The opening theme for the series is "Reason why XXX" by Sayaka Sasaki, while the ending theme is "Platinum 17" (プラチナ17, Purachina Sebuntīn) by Yozuca. The songs were released as CD singles on July 25, 2012, and August 8, 2012, under the Lantis label.

====Episode list====

| No. | Title | Original release date |
| 1 | "A Red String of Fate!?" "Unmei no Akai Ito!?" (運命の赤い糸!?) | July 6, 2012 |
On his way home from school, Ryosuke meets Lisara and invites her to his home. After some erotic events, Ryosuke learns about Lisara's true purpose and discovers something about himself. Afterwards a strange creature attacks and things get even more interesting and Lisara tells him that he will die in three months.

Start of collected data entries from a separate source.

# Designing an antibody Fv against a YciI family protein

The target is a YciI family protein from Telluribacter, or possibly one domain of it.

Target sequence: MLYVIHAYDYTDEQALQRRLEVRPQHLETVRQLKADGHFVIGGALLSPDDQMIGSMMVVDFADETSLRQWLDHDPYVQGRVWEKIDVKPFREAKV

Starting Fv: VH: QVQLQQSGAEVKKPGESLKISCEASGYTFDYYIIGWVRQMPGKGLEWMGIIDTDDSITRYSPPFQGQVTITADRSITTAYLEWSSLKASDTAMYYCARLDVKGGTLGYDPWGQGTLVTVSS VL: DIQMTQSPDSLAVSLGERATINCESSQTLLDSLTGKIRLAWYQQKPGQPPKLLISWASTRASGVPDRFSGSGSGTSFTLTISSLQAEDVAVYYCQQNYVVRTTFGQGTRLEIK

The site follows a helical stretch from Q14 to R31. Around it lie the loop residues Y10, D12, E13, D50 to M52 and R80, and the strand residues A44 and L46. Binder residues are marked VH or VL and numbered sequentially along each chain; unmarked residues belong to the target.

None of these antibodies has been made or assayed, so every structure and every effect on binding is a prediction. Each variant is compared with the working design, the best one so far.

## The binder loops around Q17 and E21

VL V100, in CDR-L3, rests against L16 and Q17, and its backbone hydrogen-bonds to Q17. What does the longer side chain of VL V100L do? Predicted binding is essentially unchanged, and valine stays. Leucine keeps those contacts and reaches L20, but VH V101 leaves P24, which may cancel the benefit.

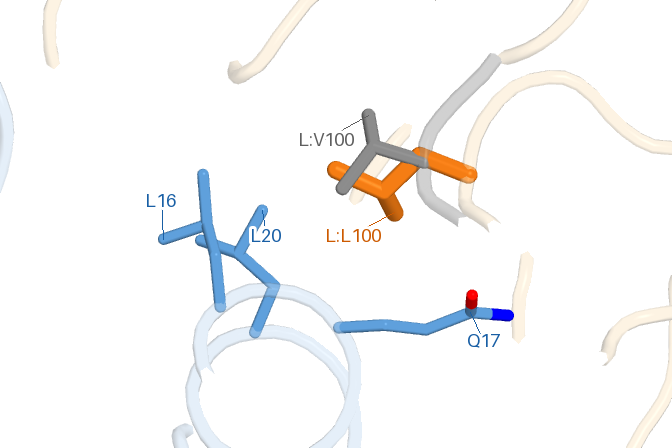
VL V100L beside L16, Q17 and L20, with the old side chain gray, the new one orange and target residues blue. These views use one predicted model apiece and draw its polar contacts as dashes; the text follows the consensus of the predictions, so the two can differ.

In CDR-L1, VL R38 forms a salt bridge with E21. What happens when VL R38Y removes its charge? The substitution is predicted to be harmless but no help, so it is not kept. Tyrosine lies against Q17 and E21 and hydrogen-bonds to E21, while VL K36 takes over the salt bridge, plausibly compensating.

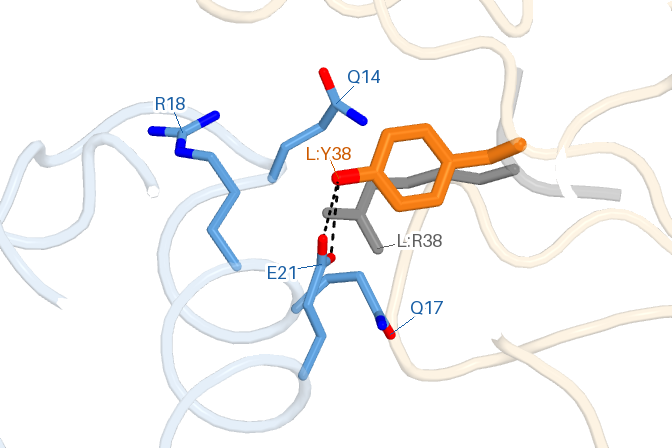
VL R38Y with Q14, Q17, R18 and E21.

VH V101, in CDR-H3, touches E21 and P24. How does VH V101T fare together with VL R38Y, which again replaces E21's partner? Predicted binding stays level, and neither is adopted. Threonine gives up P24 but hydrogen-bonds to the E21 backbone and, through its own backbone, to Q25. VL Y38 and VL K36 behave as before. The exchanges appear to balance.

| 2 | "Being a Perv is Good for the Environment" "Ero wa Kankyō ni Yasashii" (エロは環境にやさしい) | July 13, 2012 |
Ryosuke and Lisara meet Quele, Lisara's cousin, who isn't as innocent as she appears.
| 3 | "The Dangerous Idol" "Kiken na Aidoru" (危険なアイドル) | July 20, 2012 |
Ryosuke and Lisara meet Iria, a life insurance company's idol, who shares a past with Lisara.

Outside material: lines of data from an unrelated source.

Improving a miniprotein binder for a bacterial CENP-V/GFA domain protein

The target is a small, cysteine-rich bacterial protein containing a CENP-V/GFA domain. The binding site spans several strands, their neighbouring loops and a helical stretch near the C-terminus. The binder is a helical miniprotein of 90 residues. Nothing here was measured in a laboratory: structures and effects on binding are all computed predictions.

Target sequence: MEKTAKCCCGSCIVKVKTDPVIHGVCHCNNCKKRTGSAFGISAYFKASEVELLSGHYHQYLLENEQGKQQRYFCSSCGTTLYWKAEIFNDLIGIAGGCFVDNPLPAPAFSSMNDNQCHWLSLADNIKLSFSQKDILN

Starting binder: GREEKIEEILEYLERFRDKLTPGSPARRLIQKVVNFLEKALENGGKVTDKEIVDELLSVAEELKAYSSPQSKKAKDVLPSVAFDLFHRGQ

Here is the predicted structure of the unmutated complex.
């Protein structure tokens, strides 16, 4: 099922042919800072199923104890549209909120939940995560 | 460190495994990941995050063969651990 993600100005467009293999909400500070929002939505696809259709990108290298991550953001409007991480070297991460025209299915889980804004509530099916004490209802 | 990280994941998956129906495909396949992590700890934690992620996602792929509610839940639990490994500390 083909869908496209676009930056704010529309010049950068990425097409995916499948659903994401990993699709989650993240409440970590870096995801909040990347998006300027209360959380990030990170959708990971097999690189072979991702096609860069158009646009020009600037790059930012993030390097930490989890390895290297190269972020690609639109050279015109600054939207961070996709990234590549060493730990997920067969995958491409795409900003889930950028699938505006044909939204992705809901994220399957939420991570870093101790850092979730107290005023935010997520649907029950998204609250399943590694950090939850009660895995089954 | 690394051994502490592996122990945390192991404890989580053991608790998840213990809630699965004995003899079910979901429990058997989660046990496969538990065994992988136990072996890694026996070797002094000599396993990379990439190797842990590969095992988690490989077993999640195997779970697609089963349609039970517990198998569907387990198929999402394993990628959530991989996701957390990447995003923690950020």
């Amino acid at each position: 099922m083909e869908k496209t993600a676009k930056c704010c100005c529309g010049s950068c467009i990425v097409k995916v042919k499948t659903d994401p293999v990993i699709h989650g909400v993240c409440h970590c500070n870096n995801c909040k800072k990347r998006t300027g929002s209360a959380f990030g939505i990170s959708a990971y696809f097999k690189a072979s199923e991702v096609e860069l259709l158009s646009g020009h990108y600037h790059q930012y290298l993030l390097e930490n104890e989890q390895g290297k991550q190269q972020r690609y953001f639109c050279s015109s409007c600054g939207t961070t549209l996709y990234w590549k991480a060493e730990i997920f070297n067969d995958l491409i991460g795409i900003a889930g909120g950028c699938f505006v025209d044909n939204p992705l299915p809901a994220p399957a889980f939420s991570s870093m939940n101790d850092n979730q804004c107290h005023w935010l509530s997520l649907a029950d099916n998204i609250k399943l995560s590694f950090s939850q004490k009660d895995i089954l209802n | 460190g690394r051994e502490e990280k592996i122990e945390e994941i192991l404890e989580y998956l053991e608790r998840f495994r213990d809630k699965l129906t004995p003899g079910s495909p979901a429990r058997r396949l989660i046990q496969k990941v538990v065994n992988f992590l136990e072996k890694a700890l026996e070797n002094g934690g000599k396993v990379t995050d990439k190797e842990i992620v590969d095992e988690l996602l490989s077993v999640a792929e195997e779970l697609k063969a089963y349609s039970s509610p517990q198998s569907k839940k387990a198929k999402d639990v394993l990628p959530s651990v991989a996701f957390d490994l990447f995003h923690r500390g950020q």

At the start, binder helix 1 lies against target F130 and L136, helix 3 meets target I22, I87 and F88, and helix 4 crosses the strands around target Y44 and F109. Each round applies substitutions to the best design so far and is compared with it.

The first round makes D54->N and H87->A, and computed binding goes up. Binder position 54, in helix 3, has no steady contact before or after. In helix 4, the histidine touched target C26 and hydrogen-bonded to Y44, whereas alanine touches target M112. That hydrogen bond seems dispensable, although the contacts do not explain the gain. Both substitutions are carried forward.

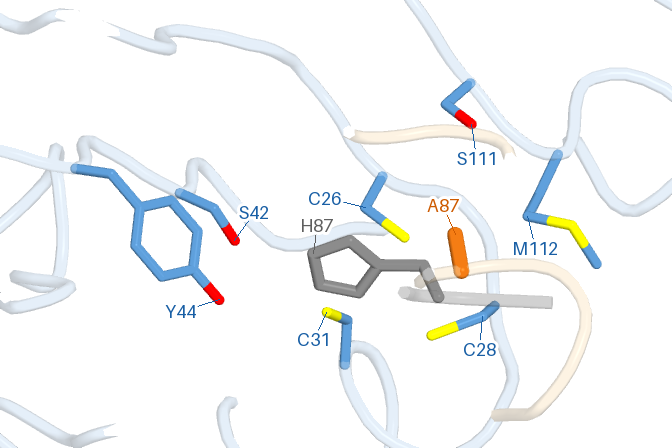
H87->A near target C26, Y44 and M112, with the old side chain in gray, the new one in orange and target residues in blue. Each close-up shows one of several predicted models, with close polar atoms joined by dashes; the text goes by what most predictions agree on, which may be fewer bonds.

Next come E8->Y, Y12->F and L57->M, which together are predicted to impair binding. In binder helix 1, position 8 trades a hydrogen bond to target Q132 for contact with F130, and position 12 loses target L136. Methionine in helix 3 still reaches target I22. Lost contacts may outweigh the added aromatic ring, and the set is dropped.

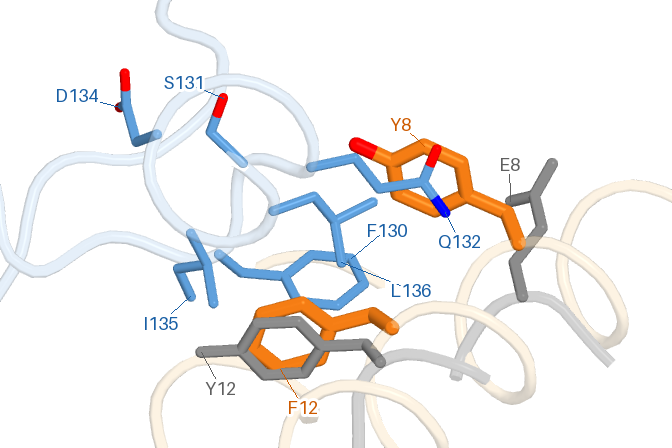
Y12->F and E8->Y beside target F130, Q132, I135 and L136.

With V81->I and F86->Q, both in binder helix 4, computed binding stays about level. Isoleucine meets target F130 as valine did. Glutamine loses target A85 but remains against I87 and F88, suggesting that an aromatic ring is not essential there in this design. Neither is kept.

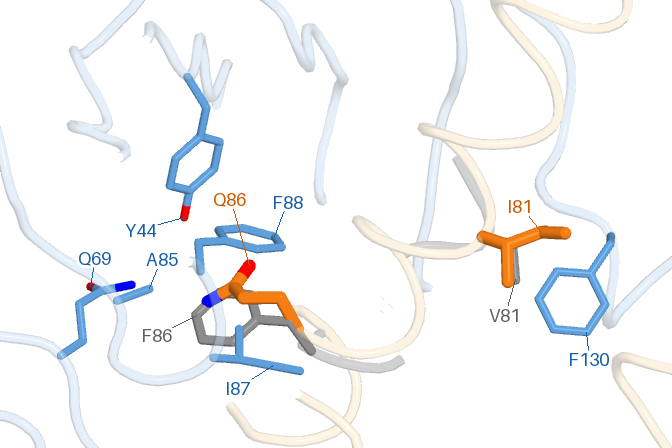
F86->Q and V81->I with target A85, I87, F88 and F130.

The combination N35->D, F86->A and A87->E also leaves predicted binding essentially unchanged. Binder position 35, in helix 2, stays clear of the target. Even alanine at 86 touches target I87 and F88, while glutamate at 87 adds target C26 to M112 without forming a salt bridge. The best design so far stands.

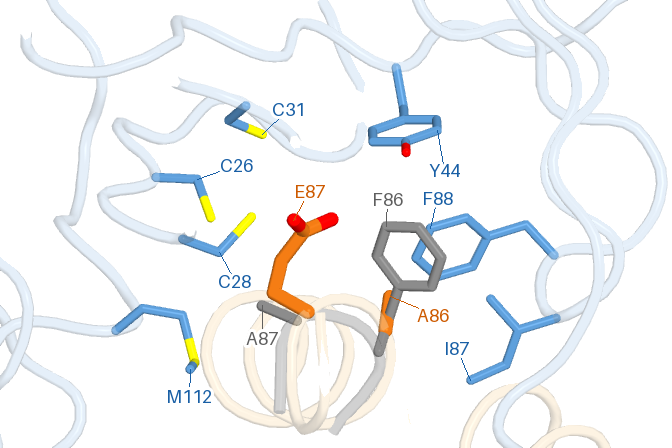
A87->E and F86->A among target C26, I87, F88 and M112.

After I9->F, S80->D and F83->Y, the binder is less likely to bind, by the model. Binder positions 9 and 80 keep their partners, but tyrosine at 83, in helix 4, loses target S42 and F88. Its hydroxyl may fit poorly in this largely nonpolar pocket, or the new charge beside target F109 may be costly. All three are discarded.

| 4 | "The Gap Between Large and Small Breasts" "Kyōi no Kakusa Shakai" (胸囲の格差社会) | July 27, 2012 |
Iria interested in Ryosuke's ability to charge up repeatedly enrolls into his class. And some clues are revealed about the origins of the creatures that keep attacking Lisara.

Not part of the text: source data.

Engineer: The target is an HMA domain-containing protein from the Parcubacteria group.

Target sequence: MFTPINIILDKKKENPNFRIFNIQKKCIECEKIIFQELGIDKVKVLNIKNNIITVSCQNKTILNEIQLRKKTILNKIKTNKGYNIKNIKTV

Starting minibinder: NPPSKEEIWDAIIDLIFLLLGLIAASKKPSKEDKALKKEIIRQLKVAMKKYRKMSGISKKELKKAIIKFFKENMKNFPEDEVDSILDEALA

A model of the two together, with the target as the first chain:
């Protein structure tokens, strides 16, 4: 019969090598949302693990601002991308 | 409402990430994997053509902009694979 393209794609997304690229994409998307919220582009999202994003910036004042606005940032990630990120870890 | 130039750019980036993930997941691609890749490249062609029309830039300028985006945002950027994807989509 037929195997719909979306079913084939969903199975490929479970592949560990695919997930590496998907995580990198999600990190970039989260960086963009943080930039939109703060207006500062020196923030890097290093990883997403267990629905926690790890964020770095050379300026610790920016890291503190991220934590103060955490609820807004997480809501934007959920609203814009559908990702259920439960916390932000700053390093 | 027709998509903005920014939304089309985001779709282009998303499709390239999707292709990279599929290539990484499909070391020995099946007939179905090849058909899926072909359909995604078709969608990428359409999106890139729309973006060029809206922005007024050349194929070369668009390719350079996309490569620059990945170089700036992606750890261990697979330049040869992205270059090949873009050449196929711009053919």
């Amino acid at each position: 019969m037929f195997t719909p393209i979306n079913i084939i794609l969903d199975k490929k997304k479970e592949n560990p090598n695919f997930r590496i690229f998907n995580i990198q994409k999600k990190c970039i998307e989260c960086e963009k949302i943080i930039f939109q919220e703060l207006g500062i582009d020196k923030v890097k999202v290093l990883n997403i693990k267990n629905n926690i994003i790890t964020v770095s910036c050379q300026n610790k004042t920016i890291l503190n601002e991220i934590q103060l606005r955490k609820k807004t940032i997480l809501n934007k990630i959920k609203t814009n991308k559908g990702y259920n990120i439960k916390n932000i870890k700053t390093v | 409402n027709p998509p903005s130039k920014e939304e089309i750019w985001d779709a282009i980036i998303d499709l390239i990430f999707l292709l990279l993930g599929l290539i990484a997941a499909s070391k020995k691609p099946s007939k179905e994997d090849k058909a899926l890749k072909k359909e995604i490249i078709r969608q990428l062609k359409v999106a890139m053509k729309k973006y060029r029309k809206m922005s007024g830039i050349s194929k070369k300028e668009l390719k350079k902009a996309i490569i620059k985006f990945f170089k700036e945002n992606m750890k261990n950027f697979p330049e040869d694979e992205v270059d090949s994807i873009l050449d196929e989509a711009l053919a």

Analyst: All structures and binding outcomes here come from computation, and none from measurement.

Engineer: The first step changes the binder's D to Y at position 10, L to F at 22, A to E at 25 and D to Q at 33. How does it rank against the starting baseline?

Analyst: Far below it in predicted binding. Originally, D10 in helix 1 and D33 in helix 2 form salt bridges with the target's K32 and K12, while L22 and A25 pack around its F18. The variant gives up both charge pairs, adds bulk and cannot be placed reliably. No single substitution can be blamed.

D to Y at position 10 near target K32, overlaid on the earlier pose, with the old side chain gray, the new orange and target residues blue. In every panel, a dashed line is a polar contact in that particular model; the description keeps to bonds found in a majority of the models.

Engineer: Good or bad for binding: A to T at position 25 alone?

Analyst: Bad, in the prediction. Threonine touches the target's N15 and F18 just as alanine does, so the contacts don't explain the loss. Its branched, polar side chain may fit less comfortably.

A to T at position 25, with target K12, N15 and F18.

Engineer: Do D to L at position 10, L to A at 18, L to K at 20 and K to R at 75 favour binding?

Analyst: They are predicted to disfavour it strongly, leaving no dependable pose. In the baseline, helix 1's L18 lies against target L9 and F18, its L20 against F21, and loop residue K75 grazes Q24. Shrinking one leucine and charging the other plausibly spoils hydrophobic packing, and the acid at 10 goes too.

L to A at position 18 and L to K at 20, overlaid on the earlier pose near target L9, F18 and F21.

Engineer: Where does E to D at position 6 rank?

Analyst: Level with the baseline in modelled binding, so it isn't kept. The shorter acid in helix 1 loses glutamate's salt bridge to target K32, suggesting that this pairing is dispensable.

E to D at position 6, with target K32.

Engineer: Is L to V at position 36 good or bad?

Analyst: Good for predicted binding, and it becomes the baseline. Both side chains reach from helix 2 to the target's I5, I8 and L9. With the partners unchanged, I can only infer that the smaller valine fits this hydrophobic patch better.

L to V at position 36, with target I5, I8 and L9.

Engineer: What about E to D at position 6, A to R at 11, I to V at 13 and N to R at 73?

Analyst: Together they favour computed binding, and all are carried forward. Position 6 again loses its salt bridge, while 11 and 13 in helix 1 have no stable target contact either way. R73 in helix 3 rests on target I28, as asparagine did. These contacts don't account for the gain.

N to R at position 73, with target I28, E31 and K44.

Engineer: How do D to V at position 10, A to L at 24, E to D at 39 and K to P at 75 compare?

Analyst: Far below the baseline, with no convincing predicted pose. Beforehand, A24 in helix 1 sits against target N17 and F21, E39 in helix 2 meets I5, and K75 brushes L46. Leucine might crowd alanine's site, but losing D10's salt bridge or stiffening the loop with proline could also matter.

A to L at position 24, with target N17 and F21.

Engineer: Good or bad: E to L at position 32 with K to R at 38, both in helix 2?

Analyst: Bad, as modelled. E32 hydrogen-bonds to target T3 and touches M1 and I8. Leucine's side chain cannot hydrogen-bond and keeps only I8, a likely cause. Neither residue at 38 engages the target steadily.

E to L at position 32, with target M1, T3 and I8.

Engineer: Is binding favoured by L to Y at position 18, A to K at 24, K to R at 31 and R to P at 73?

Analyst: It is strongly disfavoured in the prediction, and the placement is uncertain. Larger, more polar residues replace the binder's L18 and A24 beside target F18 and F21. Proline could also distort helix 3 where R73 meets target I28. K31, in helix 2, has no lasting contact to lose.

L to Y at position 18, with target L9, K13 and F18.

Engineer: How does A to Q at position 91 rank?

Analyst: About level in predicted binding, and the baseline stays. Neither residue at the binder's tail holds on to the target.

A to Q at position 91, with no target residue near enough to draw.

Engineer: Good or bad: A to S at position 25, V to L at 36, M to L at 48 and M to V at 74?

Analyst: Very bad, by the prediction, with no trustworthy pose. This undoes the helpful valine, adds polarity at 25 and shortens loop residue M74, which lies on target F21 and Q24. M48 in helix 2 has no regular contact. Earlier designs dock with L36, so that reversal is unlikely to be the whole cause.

| 5 | "Invisible Dictionary" | August 3, 2012 |
Determined not to hinder Lisara in battle, Ryosuke starts intense training exercises. But forgets to tell a neglected Lisara what he's doing.
| 6 | "Together as One" "Hitotsu ni Nacchatta" (ひとつになっちゃった) | August 10, 2012 |
Ryosuke and the rest learn from Ryosuke's mother the truth about what really happened to his father.
| 7 | "I Want to Let You" "Ikasete Agetai" (いかせてあげたい) | August 17, 2012 |
Ryosuke, Lisara, Kyūru, and Iria go to Grimworld to rescue Mina who has been kidnapped by Galdarblog.
| 7.5 | "I Was Suddenly Put" "Ikinari Irechatta" (いきなり入れちゃった) | August 24, 2012 |
A recap episode of all the events that happened thus far. (Special)
| 8 | "Rival, Sways" "Raibaru, Yureru" (好敵胸、揺れる) | August 28, 2012 |
A war breaks out in the Grimworld to retake the tower from Galdarblog. Lisara and Iria attempt to rescue Mina while Ryosuke recovers.
| 9 | "My Kingdom Standing Tall" "Furuitatsu Kingudamu" (奮い勃つ剣) | September 4, 2012 |
Ryosuke and Galdarblog duel which causes the wall between both worlds to break. Ryosuke comes out the victor.
| 10 | "Heaven After Hell" "Tengoku nochi Jigoku" (てんごくのちじごく) | September 11, 2012 |
Aftershocks of the battle have created chaos. The girls try to prevent Ryosuke from finding out until things settle down, but a new Grim Reaper appears, and her appearance is not good news.
| 11 | "Make Love Happen" "Koi o Kanaete" (恋をかなえて) | September 18, 2012 |
With the identity of the school's special person found, all that's left is to have that person burst out with enough energy to save Ryosuke. But there's an obstacle to overcome first.
| 12 | "Shut Up About H" "Dakara Ecchi ga Dō toka Iu na" (だからHがどうとか言うな) | September 25, 2012 |
While Iria tries to buy time, Lisara tries one last long shot to save Ryosuke. However, there will be harsh consequences if she fails. Love may create an opportunity for others as well.
| OVA | "Too Much Skin! The Swimsuit Contest" "Miesugi! Mizugi Kontesuto" (見えすぎ!水着コンテスト) | March 27, 2013 |
The story takes place after the 4th episode and is not part of the original anime.

==Reception==
The streaming series was given favorable reviews by Theron Martin of the Anime News Network. Episodes 1–6 received grades from B− for the sub to B+ for the art. Episodes 7–12 received grades from B− for the music to B for everything else. The North American Blu-ray release was reviewed by Chris Beveridge for The Fandom Post. He gave it a favorable review, with an overall grade of "B".